Fenômenos luminosos observado em fazenda.
Em 28 de junho de 1975, um grupo de pesquisadores da SPIPDV e da SASCOMPE (Sociedade de Astronomia do Colégio Municipal Pelotense) deslocou-se até a Fazenda do Sr. Carlos Andretti, no Capão do Leão, município de Pelotas (RS), a 35 km da cidade, após receberem informações sobre fenômenos luminosos e desaparecimento de animais na propriedade. Entre 17h e 17h30, a jovem Carla Maia avistou rapidamente uma luz branca brilhante sobre um bosque de eucaliptos a nordeste.
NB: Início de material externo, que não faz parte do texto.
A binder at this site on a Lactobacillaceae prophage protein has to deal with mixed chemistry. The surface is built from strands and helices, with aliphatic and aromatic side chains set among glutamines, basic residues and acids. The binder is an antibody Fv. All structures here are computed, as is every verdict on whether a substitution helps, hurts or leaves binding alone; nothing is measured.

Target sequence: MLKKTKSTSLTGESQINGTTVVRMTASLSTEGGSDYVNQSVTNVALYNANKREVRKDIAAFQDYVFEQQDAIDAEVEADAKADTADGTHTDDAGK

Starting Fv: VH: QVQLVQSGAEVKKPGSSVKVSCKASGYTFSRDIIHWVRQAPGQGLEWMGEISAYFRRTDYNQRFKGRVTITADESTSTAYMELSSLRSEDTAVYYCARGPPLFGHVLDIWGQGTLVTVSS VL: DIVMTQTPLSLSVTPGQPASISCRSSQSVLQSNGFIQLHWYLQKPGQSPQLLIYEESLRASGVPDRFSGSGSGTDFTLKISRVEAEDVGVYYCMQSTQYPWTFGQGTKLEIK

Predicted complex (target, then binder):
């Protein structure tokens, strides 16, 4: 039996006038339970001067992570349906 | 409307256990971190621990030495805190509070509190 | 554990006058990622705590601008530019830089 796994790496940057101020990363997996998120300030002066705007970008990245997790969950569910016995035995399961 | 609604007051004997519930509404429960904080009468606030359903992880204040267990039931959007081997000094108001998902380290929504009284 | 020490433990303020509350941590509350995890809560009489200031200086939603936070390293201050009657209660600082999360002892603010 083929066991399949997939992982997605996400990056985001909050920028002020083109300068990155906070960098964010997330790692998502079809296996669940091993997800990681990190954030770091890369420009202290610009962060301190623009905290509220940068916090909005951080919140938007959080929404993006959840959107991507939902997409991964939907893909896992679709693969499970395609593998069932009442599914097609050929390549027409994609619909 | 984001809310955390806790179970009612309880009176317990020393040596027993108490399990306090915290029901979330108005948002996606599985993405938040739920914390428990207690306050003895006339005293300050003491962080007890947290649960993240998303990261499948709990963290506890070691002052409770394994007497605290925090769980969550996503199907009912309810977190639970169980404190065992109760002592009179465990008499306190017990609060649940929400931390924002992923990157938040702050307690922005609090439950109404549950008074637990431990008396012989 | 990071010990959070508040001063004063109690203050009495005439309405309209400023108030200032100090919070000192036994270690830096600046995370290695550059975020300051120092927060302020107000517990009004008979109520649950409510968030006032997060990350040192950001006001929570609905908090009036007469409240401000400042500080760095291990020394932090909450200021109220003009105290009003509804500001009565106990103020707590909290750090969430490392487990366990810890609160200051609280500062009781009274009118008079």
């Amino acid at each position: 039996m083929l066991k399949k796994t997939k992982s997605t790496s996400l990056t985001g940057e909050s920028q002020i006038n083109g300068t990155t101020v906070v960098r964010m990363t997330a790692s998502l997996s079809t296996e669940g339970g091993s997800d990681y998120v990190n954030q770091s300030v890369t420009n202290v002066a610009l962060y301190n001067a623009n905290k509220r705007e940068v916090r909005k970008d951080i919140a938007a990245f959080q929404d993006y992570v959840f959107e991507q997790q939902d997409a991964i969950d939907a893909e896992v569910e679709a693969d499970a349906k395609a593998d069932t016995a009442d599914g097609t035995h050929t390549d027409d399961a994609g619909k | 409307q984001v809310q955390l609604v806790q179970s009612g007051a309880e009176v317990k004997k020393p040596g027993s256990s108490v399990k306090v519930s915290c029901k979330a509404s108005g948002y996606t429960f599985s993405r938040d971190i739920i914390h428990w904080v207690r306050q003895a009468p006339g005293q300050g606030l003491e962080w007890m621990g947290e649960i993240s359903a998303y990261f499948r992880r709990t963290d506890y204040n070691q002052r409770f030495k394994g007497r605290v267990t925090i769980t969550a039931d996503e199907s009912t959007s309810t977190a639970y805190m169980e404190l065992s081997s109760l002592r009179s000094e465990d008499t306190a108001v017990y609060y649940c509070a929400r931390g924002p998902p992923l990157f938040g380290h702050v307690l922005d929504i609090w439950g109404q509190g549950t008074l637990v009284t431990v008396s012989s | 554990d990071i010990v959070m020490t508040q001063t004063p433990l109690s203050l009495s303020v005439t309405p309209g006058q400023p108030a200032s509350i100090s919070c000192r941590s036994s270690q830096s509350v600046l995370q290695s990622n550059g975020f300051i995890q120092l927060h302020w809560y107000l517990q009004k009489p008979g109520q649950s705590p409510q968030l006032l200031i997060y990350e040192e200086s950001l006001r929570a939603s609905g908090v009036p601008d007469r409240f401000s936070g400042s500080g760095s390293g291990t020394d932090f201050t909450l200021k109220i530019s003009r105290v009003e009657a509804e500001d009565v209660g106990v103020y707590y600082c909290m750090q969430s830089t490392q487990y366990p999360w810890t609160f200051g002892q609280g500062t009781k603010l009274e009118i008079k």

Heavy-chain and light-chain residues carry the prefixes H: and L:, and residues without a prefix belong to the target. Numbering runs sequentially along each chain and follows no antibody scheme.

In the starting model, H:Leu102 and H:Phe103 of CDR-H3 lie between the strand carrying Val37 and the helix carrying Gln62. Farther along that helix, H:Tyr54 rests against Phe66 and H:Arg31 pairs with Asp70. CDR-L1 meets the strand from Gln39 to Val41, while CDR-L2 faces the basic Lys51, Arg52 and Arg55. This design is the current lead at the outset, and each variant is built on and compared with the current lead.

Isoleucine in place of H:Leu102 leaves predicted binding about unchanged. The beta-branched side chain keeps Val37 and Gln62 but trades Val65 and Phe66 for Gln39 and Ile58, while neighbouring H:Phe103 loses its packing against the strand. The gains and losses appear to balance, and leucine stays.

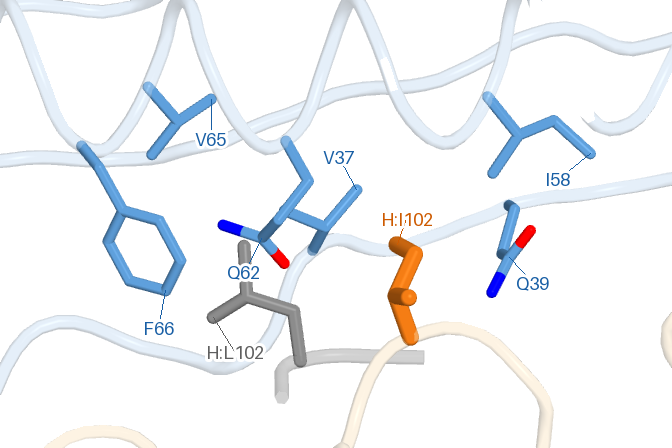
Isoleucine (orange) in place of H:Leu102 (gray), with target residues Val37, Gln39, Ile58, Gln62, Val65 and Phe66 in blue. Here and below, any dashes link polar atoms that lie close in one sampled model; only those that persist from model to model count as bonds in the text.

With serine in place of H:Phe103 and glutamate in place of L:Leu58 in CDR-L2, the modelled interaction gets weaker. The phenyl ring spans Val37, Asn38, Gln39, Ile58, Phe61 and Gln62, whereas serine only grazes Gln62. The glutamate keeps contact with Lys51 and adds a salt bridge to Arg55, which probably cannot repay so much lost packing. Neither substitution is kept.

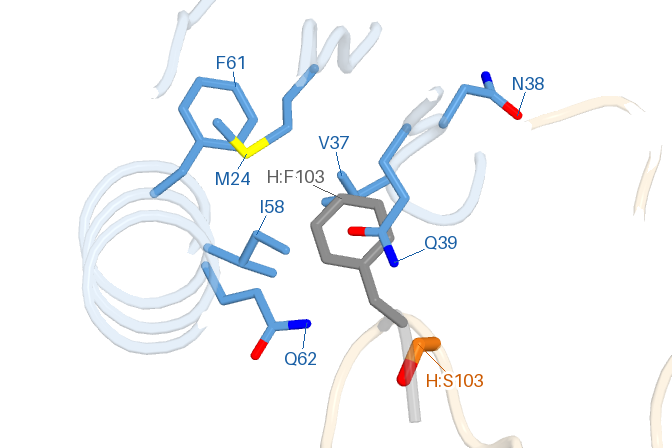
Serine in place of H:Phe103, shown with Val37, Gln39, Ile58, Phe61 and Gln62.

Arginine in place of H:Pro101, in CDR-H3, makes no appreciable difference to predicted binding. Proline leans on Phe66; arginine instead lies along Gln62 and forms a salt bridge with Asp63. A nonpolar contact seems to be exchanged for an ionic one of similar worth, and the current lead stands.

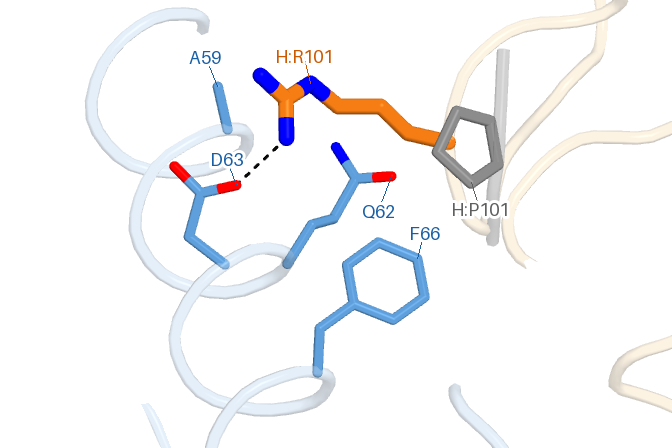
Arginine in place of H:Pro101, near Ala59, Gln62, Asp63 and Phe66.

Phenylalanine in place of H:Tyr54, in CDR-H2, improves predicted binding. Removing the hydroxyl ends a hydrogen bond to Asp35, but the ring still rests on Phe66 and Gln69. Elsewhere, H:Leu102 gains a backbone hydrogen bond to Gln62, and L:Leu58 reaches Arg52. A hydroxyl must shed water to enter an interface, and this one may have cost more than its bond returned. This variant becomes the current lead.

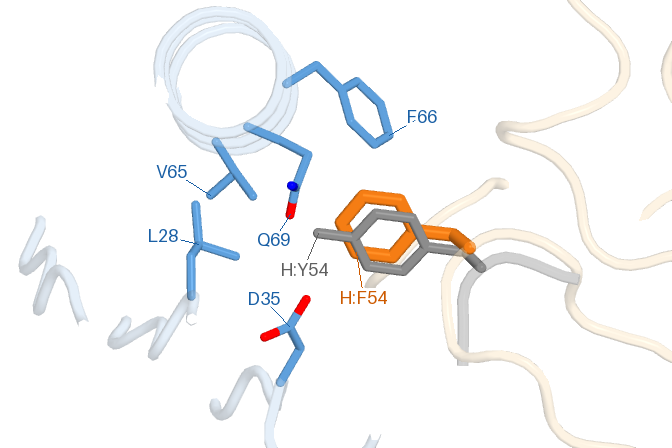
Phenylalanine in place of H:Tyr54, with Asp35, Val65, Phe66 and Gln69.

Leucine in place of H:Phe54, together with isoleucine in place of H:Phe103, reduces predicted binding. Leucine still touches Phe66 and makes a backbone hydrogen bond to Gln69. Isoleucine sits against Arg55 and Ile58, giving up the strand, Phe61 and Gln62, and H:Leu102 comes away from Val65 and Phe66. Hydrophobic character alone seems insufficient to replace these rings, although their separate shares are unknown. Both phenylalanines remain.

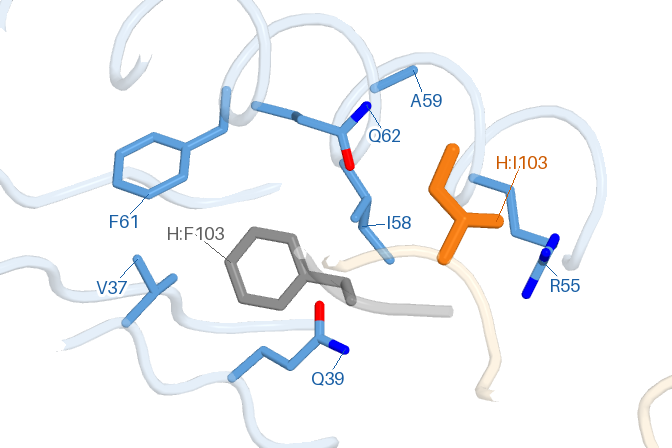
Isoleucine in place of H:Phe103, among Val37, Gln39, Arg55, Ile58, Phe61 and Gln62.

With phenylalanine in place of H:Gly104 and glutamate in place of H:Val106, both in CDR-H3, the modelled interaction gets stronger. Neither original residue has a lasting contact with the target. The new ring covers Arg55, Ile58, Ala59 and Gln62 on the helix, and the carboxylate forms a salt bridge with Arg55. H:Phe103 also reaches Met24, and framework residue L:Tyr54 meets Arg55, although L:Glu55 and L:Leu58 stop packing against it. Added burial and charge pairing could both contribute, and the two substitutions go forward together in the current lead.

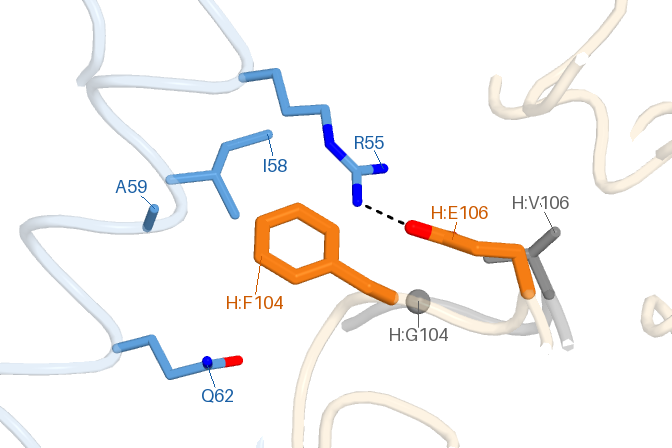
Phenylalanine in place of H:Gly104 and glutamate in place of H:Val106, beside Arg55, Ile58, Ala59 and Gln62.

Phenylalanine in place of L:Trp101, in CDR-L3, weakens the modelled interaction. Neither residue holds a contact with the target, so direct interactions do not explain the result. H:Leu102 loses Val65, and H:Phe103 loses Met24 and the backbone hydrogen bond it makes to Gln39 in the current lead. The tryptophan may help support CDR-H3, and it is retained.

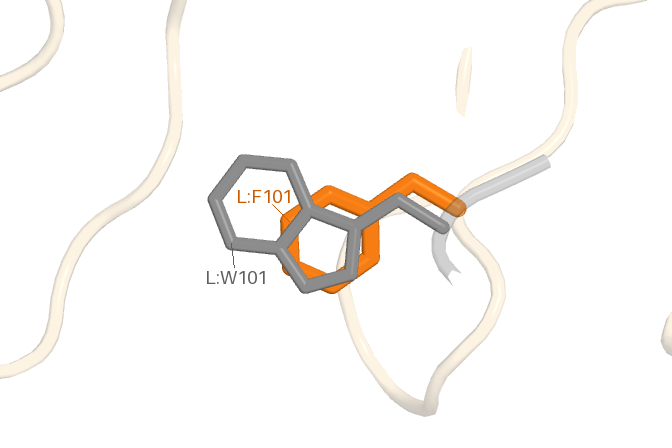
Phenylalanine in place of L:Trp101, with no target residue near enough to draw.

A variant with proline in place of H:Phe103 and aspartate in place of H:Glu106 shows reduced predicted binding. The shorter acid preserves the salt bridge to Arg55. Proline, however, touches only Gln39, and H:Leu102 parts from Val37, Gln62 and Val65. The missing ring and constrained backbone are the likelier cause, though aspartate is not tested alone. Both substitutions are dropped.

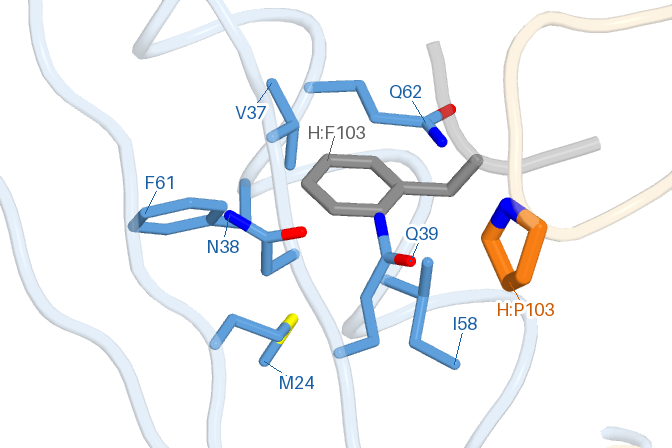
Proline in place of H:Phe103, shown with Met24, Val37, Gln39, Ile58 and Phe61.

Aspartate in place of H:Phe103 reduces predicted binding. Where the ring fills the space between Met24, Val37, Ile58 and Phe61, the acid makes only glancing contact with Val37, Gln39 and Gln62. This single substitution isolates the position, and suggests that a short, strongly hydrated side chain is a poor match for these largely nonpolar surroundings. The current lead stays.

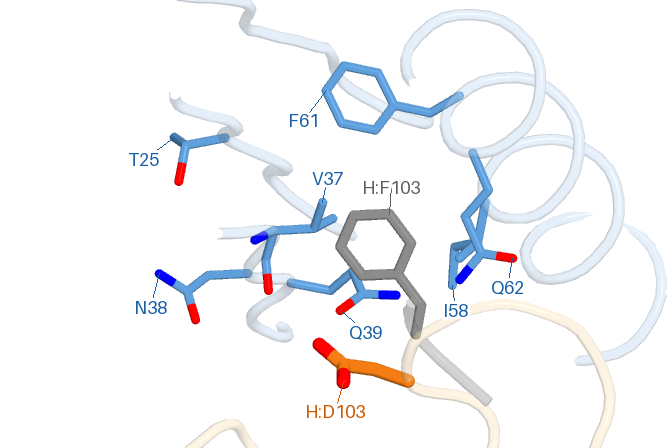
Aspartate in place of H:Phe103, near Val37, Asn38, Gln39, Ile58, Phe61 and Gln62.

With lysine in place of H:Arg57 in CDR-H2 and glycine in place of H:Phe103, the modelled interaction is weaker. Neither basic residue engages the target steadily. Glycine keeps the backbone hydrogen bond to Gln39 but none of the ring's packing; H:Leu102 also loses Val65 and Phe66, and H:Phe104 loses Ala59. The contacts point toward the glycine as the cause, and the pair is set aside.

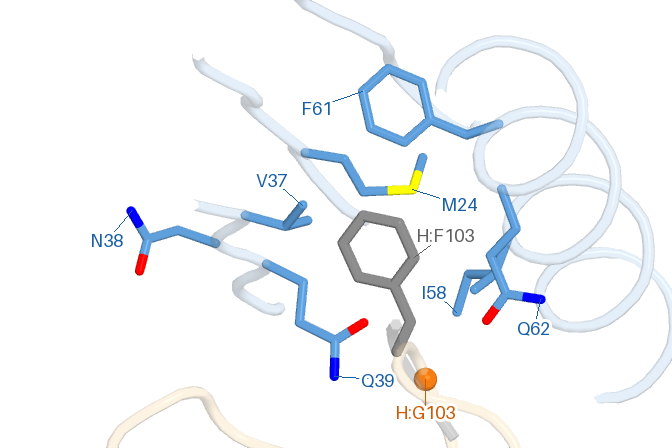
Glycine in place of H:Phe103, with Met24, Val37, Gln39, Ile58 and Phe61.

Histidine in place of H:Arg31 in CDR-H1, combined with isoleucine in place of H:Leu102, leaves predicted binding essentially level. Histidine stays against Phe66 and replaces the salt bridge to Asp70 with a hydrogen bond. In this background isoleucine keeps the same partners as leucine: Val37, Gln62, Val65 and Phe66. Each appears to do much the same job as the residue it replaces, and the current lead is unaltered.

Entre 18h e 18h30, o grupo observou junto ao solo, a uns 1.000 metros de distância, uma luz vermelha que cresceu até aproximadamente 10 metros de altura, tomou cor alaranjada na parte superior e vermelho-brilhante na base, com algo girando internamente, transformando-se depois em forma triangular com vértice para cima. A luz durou cerca de 5 minutos; ao se tentar comunicação por rádio, os dois pontos luminosos apagaram de cima para baixo. Um trabalhador da fazenda havia relatado na semana anterior ter visto três discos voadores voando próximos ao Rio Piratini, entre 20h e 21h, com forma redonda como um prato emborcado e luminosidade alaranjada a uns 10 metros do solo. Fotografias tiradas por Pedro Luiz Marasco da Cunha com filme 125 ASA nada captaram após revelação.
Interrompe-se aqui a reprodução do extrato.